== RECORDS FOR THIS EXERCISE ==

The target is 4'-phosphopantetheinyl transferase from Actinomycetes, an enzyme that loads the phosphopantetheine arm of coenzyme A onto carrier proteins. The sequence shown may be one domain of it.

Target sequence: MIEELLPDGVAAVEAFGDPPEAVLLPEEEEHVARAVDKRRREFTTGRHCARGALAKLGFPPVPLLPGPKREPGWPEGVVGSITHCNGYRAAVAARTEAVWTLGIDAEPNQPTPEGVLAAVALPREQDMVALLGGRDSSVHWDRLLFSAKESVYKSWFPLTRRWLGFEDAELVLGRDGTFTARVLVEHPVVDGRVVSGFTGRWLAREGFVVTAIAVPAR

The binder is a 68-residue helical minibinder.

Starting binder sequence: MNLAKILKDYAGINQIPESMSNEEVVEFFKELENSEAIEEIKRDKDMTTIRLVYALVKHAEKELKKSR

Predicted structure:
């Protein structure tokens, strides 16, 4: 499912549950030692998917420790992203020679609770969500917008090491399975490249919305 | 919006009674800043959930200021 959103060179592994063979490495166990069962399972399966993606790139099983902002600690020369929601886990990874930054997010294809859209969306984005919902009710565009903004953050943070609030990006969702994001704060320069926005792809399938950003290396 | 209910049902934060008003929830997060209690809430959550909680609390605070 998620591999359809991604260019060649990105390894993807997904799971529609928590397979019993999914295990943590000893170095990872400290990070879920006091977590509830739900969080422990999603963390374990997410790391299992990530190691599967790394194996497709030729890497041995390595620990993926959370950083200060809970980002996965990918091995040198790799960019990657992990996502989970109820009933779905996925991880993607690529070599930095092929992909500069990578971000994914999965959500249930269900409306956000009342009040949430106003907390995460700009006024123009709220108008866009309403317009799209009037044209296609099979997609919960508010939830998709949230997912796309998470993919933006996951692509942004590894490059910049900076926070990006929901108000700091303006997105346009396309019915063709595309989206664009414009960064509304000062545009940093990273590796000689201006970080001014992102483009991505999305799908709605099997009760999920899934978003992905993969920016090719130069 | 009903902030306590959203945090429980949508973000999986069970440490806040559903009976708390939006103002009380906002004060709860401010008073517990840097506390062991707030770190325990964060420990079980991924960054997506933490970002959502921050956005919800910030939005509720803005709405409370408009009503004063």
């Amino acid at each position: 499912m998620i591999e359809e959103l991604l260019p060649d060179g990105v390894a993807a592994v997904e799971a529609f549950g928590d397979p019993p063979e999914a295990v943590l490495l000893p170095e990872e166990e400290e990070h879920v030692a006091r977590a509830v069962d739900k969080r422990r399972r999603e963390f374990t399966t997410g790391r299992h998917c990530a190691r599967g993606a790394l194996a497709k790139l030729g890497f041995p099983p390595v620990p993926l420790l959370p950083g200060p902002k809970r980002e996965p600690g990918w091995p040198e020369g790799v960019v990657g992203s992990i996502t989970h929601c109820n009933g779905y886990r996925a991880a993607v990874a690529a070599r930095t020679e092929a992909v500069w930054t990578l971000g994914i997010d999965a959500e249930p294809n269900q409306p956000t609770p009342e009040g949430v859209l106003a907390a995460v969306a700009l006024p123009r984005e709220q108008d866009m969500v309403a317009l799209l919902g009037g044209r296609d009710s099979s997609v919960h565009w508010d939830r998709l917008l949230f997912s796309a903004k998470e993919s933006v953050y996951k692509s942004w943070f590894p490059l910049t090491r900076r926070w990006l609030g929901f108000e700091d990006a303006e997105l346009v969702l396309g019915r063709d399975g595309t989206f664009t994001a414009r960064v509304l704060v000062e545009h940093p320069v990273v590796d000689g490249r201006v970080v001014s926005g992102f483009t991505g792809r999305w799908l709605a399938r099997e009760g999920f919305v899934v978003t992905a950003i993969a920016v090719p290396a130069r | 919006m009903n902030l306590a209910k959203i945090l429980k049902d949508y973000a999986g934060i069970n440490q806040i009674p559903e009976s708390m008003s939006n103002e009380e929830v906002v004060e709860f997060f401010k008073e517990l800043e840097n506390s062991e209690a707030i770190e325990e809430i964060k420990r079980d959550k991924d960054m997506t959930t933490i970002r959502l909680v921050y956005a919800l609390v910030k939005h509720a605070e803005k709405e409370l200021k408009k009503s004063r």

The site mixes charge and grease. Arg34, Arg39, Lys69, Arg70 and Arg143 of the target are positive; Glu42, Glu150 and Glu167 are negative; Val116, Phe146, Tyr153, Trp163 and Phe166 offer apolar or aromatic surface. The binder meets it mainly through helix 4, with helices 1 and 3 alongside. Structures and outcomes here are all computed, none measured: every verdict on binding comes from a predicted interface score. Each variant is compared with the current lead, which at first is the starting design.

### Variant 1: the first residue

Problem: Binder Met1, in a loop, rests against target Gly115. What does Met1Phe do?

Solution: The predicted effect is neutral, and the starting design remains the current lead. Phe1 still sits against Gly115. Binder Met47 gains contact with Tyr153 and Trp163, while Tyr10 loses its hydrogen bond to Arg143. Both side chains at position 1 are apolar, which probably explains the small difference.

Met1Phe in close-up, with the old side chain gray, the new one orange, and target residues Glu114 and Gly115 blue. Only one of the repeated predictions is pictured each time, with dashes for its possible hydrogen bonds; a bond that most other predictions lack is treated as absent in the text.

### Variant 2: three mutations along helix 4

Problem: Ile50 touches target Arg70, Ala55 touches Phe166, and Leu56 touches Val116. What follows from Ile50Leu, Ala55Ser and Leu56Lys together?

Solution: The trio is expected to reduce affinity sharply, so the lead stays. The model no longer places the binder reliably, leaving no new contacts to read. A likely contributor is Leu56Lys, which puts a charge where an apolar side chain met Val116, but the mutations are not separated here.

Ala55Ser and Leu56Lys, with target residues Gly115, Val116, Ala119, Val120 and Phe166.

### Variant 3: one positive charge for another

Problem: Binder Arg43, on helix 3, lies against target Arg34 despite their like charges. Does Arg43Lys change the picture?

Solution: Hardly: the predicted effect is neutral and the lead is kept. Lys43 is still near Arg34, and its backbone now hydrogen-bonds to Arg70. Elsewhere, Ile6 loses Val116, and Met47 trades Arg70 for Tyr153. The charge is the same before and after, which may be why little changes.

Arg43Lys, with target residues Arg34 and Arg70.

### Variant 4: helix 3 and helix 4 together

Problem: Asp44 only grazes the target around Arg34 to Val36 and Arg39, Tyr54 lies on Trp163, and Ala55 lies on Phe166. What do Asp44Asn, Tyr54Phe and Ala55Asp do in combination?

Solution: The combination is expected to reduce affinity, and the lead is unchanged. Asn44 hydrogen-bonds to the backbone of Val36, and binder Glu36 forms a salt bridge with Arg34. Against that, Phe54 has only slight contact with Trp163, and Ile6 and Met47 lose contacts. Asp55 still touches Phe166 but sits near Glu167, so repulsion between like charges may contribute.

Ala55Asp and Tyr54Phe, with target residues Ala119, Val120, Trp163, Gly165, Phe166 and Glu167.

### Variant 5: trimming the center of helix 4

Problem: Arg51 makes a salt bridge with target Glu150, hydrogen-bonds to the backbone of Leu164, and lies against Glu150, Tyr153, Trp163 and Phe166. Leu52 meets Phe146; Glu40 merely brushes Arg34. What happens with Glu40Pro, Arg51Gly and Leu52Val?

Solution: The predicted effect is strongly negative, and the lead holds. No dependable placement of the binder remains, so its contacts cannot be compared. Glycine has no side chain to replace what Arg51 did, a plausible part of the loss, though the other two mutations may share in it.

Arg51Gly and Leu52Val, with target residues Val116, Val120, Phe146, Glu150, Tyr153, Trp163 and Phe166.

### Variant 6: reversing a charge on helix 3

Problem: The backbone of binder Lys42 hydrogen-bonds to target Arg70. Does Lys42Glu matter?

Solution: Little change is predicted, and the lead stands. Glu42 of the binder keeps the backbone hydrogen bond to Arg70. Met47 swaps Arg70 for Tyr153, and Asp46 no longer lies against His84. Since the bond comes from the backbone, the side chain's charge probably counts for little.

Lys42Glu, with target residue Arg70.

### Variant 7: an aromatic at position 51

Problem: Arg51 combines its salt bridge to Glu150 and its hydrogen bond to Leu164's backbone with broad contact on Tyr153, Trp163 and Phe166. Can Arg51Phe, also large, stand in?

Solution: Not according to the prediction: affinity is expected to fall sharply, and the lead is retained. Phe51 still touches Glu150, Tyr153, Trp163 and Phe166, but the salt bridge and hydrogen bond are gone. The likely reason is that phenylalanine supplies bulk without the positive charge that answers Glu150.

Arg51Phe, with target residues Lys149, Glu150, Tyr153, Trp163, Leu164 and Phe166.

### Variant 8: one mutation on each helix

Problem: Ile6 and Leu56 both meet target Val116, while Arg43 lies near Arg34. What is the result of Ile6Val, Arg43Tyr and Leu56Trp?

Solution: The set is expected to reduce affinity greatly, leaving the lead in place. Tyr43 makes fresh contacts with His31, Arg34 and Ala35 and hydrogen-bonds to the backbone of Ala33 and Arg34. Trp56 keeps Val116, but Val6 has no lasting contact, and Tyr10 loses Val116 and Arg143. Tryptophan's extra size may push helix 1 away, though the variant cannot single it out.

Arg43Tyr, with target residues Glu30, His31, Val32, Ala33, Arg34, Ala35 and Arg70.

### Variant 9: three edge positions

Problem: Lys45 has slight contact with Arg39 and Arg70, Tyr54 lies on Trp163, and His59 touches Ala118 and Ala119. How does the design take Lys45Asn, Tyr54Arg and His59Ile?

===

* **TASK BRIEF**
Within the listing above, locate the line containing "Problem: The backbone" and the line containing "### Variant 7: an aromatic at position 51". Reproduce those two lines and all lines between them exactly, with nothing added.

* **RESPONSE AREA**
Problem: The backbone of binder Lys42 hydrogen-bonds to target Arg70. Does Lys42Glu matter?

Solution: Little change is predicted, and the lead stands. Glu42 of the binder keeps the backbone hydrogen bond to Arg70. Met47 swaps Arg70 for Tyr153, and Asp46 no longer lies against His84. Since the bond comes from the backbone, the side chain's charge probably counts for little.

Lys42Glu, with target residue Arg70.

### Variant 7: an aromatic at position 51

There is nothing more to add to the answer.